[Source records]
══════════════════════════════

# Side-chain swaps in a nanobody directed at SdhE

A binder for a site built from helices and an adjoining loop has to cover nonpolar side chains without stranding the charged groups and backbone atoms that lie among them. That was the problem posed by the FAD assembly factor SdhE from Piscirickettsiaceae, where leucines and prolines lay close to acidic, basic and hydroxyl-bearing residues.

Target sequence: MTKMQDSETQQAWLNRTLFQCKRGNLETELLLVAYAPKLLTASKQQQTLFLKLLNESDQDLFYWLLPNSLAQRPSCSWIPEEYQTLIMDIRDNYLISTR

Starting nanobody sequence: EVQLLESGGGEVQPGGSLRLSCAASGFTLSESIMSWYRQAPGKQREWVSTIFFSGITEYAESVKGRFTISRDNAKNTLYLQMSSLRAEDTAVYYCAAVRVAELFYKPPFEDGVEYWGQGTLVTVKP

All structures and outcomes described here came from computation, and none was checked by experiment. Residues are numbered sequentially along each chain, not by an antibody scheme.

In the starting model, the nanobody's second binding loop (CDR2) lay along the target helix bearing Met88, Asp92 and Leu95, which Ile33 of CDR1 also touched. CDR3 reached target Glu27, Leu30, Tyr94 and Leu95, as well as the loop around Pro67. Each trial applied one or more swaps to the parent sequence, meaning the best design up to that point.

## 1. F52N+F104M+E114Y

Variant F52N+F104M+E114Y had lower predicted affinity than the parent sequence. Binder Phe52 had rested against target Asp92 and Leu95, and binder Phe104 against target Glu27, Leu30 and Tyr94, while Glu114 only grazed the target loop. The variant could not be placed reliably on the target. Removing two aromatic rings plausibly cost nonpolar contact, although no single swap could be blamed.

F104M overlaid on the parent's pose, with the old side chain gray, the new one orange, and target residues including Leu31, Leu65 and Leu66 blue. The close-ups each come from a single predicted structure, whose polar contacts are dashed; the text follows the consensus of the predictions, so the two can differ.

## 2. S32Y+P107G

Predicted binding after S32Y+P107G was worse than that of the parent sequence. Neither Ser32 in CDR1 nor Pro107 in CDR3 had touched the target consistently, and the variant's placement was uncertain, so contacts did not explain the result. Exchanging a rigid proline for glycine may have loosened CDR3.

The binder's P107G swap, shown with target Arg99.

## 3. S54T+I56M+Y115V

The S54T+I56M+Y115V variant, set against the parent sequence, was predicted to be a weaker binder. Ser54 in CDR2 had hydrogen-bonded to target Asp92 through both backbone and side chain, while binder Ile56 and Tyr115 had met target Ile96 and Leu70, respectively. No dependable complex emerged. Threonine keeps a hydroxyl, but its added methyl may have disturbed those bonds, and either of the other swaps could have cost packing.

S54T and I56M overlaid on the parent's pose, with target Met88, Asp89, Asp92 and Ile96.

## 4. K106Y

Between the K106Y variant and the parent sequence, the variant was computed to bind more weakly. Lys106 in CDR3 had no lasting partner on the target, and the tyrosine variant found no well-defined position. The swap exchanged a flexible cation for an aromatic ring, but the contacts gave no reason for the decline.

══════════════════════════════

__What this task involves__
What you should produce is an exact retyping of every line above.

__Reply to the exercise__
# Side-chain swaps in a nanobody directed at SdhE

A binder for a site built from helices and an adjoining loop has to cover nonpolar side chains without stranding the charged groups and backbone atoms that lie among them. That was the problem posed by the FAD assembly factor SdhE from Piscirickettsiaceae, where leucines and prolines lay close to acidic, basic and hydroxyl-bearing residues.

Target sequence: MTKMQDSETQQAWLNRTLFQCKRGNLETELLLVAYAPKLLTASKQQQTLFLKLLNESDQDLFYWLLPNSLAQRPSCSWIPEEYQTLIMDIRDNYLISTR

Starting nanobody sequence: EVQLLESGGGEVQPGGSLRLSCAASGFTLSESIMSWYRQAPGKQREWVSTIFFSGITEYAESVKGRFTISRDNAKNTLYLQMSSLRAEDTAVYYCAAVRVAELFYKPPFEDGVEYWGQGTLVTVKP

All structures and outcomes described here came from computation, and none was checked by experiment. Residues are numbered sequentially along each chain, not by an antibody scheme.

In the starting model, the nanobody's second binding loop (CDR2) lay along the target helix bearing Met88, Asp92 and Leu95, which Ile33 of CDR1 also touched. CDR3 reached target Glu27, Leu30, Tyr94 and Leu95, as well as the loop around Pro67. Each trial applied one or more swaps to the parent sequence, meaning the best design up to that point.

## 1. F52N+F104M+E114Y

Variant F52N+F104M+E114Y had lower predicted affinity than the parent sequence. Binder Phe52 had rested against target Asp92 and Leu95, and binder Phe104 against target Glu27, Leu30 and Tyr94, while Glu114 only grazed the target loop. The variant could not be placed reliably on the target. Removing two aromatic rings plausibly cost nonpolar contact, although no single swap could be blamed.

F104M overlaid on the parent's pose, with the old side chain gray, the new one orange, and target residues including Leu31, Leu65 and Leu66 blue. The close-ups each come from a single predicted structure, whose polar contacts are dashed; the text follows the consensus of the predictions, so the two can differ.

## 2. S32Y+P107G

Predicted binding after S32Y+P107G was worse than that of the parent sequence. Neither Ser32 in CDR1 nor Pro107 in CDR3 had touched the target consistently, and the variant's placement was uncertain, so contacts did not explain the result. Exchanging a rigid proline for glycine may have loosened CDR3.

The binder's P107G swap, shown with target Arg99.

## 3. S54T+I56M+Y115V

The S54T+I56M+Y115V variant, set against the parent sequence, was predicted to be a weaker binder. Ser54 in CDR2 had hydrogen-bonded to target Asp92 through both backbone and side chain, while binder Ile56 and Tyr115 had met target Ile96 and Leu70, respectively. No dependable complex emerged. Threonine keeps a hydroxyl, but its added methyl may have disturbed those bonds, and either of the other swaps could have cost packing.

S54T and I56M overlaid on the parent's pose, with target Met88, Asp89, Asp92 and Ile96.

## 4. K106Y

Between the K106Y variant and the parent sequence, the variant was computed to bind more weakly. Lys106 in CDR3 had no lasting partner on the target, and the tyrosine variant found no well-defined position. The swap exchanged a flexible cation for an aromatic ring, but the contacts gave no reason for the decline.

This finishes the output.